Convergen para que esto ocurra una serie de factores colectivos e individuales que sería ocioso enumerar, por inaprensibles o relativos, imprecisos y hasta infinitos. Pero además de haber sido campeón dos veces y de contar con cracks legendarios, no hay duda de que ese comportamiento es un reflejo implacable de nuestro carácter como sociedad, como si todo el Mundial —desde el primer partido— fuera una epopeya agónica y sublime, un episodio dramático en el que todo vale, en el que solo se puede vivir “a lo Calamaro del 99”.
Racistas e hiperbólicos
Hace unos días, en el marco del relanzamiento de su disco doble Honestidad brutal, Andrés Calamaro, 23 años después, reflexionaba sobre la desmesura de aquel trabajo hemorrágico y excelso que bien puede sintetizarse en dos cifras relacionadas a él: 37 canciones grabadas en nueve apocalípticos meses; 57 kilos que terminó pesando al finalizarlo. En el medio, la peripecia sangrante de un artista en vena que solo podía atravesar el desierto quemándose la piel. Una exégesis de la pasión argentina, irracional e inolvidable.
Ese tipo de exageración individual y social, rayana con el disparate, se manifiesta hoy en la televisión, radio y plataformas locales, de la que emerge una cabalgata ingente de publicidades —no exentas de talento— que humedece nuestra cotidianidad y que inflama los corazones nacionales —nos pone “manija”—, convirtiendo a la selección de Scaloni en el unívoco tema nacional, por encima de la inflación o los desmanejos de la justicia.

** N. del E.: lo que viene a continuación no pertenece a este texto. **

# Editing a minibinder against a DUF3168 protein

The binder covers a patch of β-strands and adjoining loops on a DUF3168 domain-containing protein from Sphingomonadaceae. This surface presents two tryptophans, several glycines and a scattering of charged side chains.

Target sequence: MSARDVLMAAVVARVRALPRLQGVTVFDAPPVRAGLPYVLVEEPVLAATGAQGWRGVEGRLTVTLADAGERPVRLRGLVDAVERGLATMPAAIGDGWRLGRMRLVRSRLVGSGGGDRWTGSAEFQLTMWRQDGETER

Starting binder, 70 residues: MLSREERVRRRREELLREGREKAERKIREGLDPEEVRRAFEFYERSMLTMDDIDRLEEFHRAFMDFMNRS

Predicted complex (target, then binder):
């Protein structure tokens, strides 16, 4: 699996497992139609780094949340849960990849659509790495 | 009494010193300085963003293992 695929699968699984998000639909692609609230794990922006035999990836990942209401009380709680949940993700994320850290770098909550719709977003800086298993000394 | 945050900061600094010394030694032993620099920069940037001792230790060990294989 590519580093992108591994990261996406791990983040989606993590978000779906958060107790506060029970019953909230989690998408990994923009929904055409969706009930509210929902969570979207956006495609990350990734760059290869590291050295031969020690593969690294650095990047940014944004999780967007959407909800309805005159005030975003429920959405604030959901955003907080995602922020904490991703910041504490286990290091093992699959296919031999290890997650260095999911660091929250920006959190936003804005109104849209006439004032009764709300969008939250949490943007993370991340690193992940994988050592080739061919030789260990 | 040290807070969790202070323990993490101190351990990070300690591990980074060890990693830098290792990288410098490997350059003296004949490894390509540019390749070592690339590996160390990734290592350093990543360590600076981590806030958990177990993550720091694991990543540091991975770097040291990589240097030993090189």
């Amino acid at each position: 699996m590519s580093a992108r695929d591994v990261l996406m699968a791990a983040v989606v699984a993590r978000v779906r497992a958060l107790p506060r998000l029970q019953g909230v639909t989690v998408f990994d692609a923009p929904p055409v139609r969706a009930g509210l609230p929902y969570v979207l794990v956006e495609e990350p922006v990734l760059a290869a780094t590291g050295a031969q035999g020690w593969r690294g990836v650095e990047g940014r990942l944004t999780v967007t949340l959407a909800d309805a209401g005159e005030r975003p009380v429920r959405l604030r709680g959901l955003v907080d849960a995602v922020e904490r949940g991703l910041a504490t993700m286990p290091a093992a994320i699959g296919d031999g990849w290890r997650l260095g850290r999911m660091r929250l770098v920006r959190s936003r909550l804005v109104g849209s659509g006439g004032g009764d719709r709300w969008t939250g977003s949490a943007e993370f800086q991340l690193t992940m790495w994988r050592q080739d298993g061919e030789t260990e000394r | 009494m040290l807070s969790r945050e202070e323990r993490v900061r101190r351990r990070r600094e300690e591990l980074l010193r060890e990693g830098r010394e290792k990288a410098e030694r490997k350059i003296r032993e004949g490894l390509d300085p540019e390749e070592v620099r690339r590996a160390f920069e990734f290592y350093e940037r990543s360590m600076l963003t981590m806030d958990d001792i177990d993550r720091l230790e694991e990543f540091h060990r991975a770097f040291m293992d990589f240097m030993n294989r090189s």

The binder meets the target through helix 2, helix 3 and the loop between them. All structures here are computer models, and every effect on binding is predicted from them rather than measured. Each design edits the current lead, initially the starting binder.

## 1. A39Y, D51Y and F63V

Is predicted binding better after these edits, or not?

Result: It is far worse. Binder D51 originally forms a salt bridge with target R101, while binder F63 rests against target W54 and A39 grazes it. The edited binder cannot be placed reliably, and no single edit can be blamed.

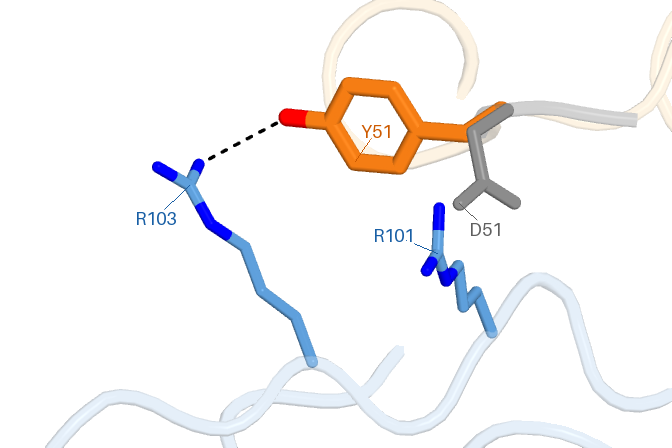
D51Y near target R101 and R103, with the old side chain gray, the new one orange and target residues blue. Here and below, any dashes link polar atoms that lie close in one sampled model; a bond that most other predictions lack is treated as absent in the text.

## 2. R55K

Nada importa al momento de rodar la pelota. No importa la crisis económica, siempre interpretada como terminal o abrumadora tanto puertas adentro como en el exterior, a esta altura casi una forma de vida en la Argentina. Sorprende desde afuera, claro, que viajen, según la AFIP (el ente recaudador de impuestos), cerca de 40.000 argentinos a Qatar, un destino que no es de los más económicos, ni de los más cómodos. Sin embargo, allí estará el público argentino para conformar, muy probablemente, la hinchada más numerosa e intensa, a caballo de sus cantos ingeniosos, racistas e hiperbólicos.
Fue apenas un error
Pero, además de la crisis económica, al momento de viajar tampoco importa —menos aún— que Qatar sea un país medieval en términos de libertades individuales —sobre todo, para mujeres y minorías—, y que haya sido designada sede en 2010 cuando en aquel entonces rankeaba en el último lugar como candidato, en una elección arbitraria y poco limpia, sospechada de haber ocurrido como consecuencia de retornos a los altos directivos de las federaciones nacionales que conforman el Comité Ejecutivo de la FIFA. Esa dudosa designación, sumada a su historial de decisiones antojadizas, disparó el FIFAgate, la rocambolesca investigación iniciada por el FBI —recordemos que Estados Unidos era candidato a ser sede y perdió—, y que terminó con varios dirigentes de América Latina y del Tercer Mundo expulsados del paraíso de la organización. De todas formas, aun cuando quedaron bajo sospecha los manejos turbios de la FIFA, el escándalo no alcanzó para revocar la elección de Qatar, como tampoco alcanzó para desplazar a los directivos de las naciones europeas, algunos de ellos sospechados de corrupción y de haber vendido su voto. En una entrevista reciente a un medio de su país, el expresidente de la FIFA, el suizo Jossep Blater, que debió renunciar como consecuencia de esa investigación, dijo que la elección de Qatar había sido un error. Si bien sorprendió al mundo, ese tipo de declaraciones de Blatter no fueron reveladoras, ya que el suizo siempre se opuso a la elección del país árabe como sede.